From the data below, set down exactly the lines between the one holding "Ser99His, with the" and the one holding "## Ala54Leu", inclusive, and no others.

((

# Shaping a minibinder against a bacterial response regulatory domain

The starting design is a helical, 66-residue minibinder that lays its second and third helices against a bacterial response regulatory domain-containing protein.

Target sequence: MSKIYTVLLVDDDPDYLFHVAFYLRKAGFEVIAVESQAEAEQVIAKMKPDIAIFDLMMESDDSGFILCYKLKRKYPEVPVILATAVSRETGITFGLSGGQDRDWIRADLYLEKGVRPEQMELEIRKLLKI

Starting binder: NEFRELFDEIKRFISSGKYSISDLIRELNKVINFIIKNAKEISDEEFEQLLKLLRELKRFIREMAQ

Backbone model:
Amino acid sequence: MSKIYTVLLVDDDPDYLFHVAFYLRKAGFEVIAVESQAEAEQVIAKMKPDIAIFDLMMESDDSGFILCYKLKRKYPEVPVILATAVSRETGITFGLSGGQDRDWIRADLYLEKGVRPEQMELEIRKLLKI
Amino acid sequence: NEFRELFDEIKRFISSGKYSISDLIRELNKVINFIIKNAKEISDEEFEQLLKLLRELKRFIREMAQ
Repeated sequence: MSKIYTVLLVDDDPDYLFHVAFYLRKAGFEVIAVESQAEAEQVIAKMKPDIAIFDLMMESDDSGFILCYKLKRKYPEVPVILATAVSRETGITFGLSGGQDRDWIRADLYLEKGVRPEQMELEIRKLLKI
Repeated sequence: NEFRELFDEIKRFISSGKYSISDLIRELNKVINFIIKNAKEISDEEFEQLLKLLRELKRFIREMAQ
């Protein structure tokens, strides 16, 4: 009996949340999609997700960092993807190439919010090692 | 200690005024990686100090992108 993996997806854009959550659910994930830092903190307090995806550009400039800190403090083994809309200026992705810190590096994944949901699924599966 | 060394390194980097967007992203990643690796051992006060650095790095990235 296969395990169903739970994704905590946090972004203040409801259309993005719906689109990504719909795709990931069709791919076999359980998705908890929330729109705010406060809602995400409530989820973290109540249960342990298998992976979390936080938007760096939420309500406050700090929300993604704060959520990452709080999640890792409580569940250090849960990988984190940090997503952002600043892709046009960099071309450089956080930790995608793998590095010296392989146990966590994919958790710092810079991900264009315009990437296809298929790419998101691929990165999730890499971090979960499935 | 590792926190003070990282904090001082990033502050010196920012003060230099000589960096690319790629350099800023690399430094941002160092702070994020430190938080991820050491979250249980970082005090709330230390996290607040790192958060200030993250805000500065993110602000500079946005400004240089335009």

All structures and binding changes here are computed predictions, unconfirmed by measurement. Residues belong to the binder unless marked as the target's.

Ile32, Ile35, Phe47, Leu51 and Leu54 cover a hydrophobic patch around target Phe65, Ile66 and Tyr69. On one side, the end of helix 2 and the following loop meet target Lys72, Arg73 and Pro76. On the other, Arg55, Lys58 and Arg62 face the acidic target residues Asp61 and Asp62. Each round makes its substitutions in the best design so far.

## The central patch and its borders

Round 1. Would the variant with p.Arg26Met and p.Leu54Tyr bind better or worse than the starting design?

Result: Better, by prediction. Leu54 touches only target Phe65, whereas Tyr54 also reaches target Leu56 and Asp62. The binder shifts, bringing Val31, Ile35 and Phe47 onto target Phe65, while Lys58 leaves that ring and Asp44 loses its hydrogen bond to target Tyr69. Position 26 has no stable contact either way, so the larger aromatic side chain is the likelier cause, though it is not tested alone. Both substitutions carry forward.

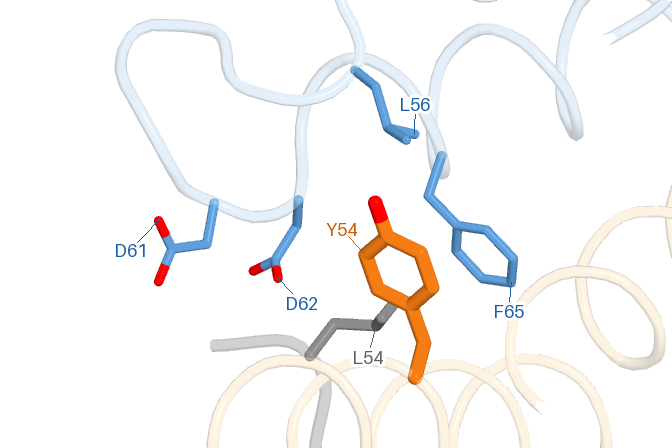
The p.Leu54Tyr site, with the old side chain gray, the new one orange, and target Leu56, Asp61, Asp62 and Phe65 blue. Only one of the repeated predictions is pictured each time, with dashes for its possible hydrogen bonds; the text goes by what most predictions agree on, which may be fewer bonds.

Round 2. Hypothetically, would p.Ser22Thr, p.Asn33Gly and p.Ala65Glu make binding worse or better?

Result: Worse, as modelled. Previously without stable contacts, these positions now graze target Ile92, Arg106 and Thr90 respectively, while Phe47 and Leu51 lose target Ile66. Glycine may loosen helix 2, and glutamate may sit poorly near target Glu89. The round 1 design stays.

))
((

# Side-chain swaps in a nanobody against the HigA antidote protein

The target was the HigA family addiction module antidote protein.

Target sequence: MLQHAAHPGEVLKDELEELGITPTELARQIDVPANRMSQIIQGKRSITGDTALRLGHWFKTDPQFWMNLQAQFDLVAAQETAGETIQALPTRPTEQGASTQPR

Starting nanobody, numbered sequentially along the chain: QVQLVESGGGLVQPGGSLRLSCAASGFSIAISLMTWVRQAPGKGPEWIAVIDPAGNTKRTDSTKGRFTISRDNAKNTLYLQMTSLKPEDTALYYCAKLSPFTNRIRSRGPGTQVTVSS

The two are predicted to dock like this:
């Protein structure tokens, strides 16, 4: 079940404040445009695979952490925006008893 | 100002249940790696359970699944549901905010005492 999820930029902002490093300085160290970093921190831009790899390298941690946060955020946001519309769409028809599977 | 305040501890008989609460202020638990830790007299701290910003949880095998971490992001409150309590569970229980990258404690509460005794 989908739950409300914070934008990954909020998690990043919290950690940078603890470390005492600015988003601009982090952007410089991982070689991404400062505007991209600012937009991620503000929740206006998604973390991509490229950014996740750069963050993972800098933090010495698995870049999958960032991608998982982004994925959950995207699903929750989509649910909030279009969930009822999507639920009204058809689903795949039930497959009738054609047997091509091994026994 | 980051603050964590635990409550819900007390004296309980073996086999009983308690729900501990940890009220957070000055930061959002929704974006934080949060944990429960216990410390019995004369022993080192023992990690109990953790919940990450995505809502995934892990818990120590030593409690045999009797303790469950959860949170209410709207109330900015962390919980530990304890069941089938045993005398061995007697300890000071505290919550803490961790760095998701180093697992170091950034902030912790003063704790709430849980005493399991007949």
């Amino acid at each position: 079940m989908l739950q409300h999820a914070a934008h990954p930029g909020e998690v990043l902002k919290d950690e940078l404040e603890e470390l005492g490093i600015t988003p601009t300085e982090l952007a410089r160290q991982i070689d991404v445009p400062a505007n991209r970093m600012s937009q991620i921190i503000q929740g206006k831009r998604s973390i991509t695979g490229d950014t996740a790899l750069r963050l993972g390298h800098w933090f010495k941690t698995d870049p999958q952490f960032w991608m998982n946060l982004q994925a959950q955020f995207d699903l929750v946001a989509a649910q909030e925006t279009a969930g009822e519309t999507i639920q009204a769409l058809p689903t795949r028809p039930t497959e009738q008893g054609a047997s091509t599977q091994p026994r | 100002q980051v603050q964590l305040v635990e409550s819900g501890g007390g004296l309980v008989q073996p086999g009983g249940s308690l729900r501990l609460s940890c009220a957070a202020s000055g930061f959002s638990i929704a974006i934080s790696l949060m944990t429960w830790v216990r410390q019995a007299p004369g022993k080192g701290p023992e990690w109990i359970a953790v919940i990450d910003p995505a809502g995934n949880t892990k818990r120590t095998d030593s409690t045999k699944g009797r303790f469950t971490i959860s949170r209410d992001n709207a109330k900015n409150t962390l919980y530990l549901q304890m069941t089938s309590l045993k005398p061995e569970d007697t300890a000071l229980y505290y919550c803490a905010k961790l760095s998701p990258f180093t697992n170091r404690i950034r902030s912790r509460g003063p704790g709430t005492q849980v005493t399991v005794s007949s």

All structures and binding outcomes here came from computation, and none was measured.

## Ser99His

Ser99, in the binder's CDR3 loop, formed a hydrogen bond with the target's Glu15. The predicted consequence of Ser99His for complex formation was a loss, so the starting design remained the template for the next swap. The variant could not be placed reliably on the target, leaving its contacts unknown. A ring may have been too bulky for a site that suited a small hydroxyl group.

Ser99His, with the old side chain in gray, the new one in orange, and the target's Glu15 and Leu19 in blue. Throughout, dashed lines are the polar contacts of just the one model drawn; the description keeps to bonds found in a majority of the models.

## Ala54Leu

))

__Response area__:
Ser99His, with the old side chain in gray, the new one in orange, and the target's Glu15 and Leu19 in blue. Throughout, dashed lines are the polar contacts of just the one model drawn; the description keeps to bonds found in a majority of the models.

## Ala54Leu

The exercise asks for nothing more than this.